→ **Required work**
Without the pictures, restate all of the data below word for word.

* * * * * * * * *

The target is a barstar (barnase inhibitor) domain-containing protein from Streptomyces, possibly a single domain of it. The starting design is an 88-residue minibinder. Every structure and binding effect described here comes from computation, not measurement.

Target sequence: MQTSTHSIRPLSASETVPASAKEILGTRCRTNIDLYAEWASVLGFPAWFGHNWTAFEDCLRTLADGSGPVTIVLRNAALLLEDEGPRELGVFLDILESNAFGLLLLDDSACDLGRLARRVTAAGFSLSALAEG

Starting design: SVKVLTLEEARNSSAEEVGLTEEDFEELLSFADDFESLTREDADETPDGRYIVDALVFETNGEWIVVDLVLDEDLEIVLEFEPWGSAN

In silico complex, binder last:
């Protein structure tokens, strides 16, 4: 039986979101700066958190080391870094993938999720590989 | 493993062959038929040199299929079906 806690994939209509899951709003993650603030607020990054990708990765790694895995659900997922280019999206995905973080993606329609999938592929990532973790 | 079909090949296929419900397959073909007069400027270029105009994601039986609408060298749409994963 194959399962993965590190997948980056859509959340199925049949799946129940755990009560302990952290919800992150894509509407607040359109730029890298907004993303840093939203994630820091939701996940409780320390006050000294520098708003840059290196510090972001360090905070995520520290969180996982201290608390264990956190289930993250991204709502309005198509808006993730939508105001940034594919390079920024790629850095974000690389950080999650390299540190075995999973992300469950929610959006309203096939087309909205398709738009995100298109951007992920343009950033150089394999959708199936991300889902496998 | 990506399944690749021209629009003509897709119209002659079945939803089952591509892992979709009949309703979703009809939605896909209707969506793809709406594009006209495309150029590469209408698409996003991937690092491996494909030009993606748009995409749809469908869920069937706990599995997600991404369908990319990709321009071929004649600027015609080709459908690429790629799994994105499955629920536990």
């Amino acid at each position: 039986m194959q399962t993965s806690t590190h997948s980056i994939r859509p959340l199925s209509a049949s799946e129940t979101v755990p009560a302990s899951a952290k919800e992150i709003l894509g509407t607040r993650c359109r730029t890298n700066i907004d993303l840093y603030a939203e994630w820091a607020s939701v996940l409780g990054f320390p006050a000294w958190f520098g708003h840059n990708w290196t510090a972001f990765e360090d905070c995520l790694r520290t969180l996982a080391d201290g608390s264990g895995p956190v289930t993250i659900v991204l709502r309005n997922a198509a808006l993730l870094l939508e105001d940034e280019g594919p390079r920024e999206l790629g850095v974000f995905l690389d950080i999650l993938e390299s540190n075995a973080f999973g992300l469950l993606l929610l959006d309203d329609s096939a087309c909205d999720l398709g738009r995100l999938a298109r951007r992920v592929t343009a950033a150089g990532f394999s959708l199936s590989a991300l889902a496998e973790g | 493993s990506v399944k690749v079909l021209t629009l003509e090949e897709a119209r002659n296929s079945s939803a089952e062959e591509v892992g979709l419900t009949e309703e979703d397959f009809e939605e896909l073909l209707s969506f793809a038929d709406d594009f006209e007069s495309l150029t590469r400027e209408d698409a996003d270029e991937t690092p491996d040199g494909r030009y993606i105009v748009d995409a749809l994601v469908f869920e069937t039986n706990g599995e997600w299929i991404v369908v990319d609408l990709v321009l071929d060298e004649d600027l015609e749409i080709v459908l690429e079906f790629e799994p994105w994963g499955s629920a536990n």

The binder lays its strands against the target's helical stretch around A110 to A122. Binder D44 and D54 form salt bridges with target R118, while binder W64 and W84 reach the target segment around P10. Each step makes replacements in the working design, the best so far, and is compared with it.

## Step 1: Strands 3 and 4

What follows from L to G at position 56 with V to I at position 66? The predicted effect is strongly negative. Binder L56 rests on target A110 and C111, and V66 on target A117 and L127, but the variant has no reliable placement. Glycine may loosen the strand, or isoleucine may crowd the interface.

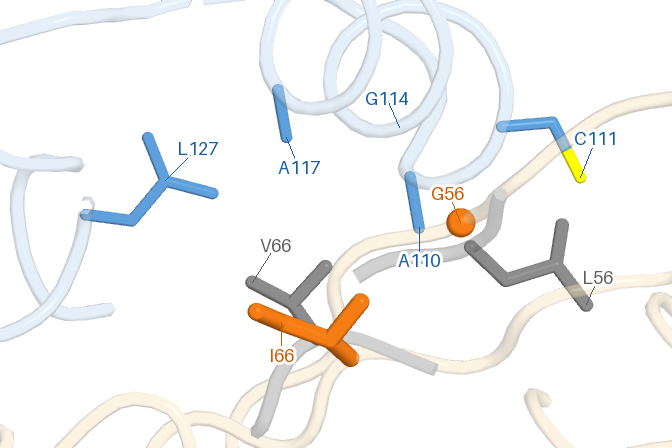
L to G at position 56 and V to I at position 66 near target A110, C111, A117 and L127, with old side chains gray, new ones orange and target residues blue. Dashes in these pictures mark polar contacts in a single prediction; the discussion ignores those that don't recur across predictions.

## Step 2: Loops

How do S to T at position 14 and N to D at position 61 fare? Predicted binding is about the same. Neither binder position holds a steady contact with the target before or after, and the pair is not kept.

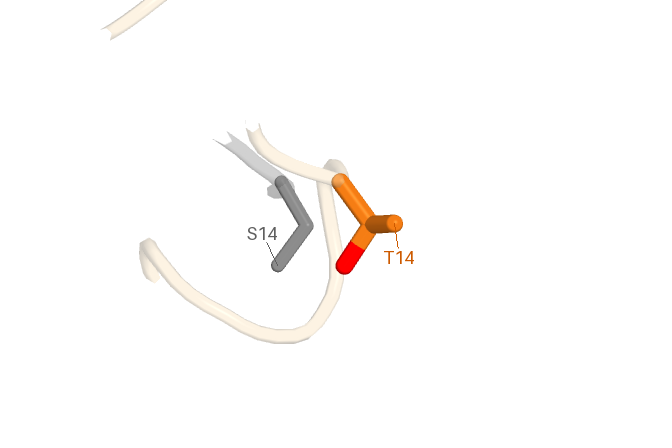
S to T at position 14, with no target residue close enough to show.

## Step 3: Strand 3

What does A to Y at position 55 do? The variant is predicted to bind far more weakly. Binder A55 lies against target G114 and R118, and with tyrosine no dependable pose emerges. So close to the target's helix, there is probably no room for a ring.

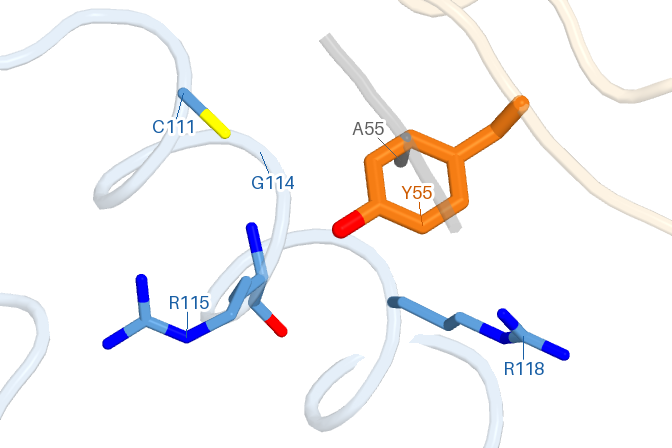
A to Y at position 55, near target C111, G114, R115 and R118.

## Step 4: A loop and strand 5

* * * * * * * * *

→ **Output of the exercise**
The target is a barstar (barnase inhibitor) domain-containing protein from Streptomyces, possibly a single domain of it. The starting design is an 88-residue minibinder. Every structure and binding effect described here comes from computation, not measurement.

Target sequence: MQTSTHSIRPLSASETVPASAKEILGTRCRTNIDLYAEWASVLGFPAWFGHNWTAFEDCLRTLADGSGPVTIVLRNAALLLEDEGPRELGVFLDILESNAFGLLLLDDSACDLGRLARRVTAAGFSLSALAEG

Starting design: SVKVLTLEEARNSSAEEVGLTEEDFEELLSFADDFESLTREDADETPDGRYIVDALVFETNGEWIVVDLVLDEDLEIVLEFEPWGSAN

In silico complex, binder last:
């Protein structure tokens, strides 16, 4: 039986979101700066958190080391870094993938999720590989 | 493993062959038929040199299929079906 806690994939209509899951709003993650603030607020990054990708990765790694895995659900997922280019999206995905973080993606329609999938592929990532973790 | 079909090949296929419900397959073909007069400027270029105009994601039986609408060298749409994963 194959399962993965590190997948980056859509959340199925049949799946129940755990009560302990952290919800992150894509509407607040359109730029890298907004993303840093939203994630820091939701996940409780320390006050000294520098708003840059290196510090972001360090905070995520520290969180996982201290608390264990956190289930993250991204709502309005198509808006993730939508105001940034594919390079920024790629850095974000690389950080999650390299540190075995999973992300469950929610959006309203096939087309909205398709738009995100298109951007992920343009950033150089394999959708199936991300889902496998 | 990506399944690749021209629009003509897709119209002659079945939803089952591509892992979709009949309703979703009809939605896909209707969506793809709406594009006209495309150029590469209408698409996003991937690092491996494909030009993606748009995409749809469908869920069937706990599995997600991404369908990319990709321009071929004649600027015609080709459908690429790629799994994105499955629920536990």
């Amino acid at each position: 039986m194959q399962t993965s806690t590190h997948s980056i994939r859509p959340l199925s209509a049949s799946e129940t979101v755990p009560a302990s899951a952290k919800e992150i709003l894509g509407t607040r993650c359109r730029t890298n700066i907004d993303l840093y603030a939203e994630w820091a607020s939701v996940l409780g990054f320390p006050a000294w958190f520098g708003h840059n990708w290196t510090a972001f990765e360090d905070c995520l790694r520290t969180l996982a080391d201290g608390s264990g895995p956190v289930t993250i659900v991204l709502r309005n997922a198509a808006l993730l870094l939508e105001d940034e280019g594919p390079r920024e999206l790629g850095v974000f995905l690389d950080i999650l993938e390299s540190n075995a973080f999973g992300l469950l993606l929610l959006d309203d329609s096939a087309c909205d999720l398709g738009r995100l999938a298109r951007r992920v592929t343009a950033a150089g990532f394999s959708l199936s590989a991300l889902a496998e973790g | 493993s990506v399944k690749v079909l021209t629009l003509e090949e897709a119209r002659n296929s079945s939803a089952e062959e591509v892992g979709l419900t009949e309703e979703d397959f009809e939605e896909l073909l209707s969506f793809a038929d709406d594009f006209e007069s495309l150029t590469r400027e209408d698409a996003d270029e991937t690092p491996d040199g494909r030009y993606i105009v748009d995409a749809l994601v469908f869920e069937t039986n706990g599995e997600w299929i991404v369908v990319d609408l990709v321009l071929d060298e004649d600027l015609e749409i080709v459908l690429e079906f790629e799994p994105w994963g499955s629920a536990n």

The binder lays its strands against the target's helical stretch around A110 to A122. Binder D44 and D54 form salt bridges with target R118, while binder W64 and W84 reach the target segment around P10. Each step makes replacements in the working design, the best so far, and is compared with it.

## Step 1: Strands 3 and 4

What follows from L to G at position 56 with V to I at position 66? The predicted effect is strongly negative. Binder L56 rests on target A110 and C111, and V66 on target A117 and L127, but the variant has no reliable placement. Glycine may loosen the strand, or isoleucine may crowd the interface.

L to G at position 56 and V to I at position 66 near target A110, C111, A117 and L127, with old side chains gray, new ones orange and target residues blue. Dashes in these pictures mark polar contacts in a single prediction; the discussion ignores those that don't recur across predictions.

## Step 2: Loops

How do S to T at position 14 and N to D at position 61 fare? Predicted binding is about the same. Neither binder position holds a steady contact with the target before or after, and the pair is not kept.

S to T at position 14, with no target residue close enough to show.

## Step 3: Strand 3

What does A to Y at position 55 do? The variant is predicted to bind far more weakly. Binder A55 lies against target G114 and R118, and with tyrosine no dependable pose emerges. So close to the target's helix, there is probably no room for a ring.

A to Y at position 55, near target C111, G114, R115 and R118.

## Step 4: A loop and strand 5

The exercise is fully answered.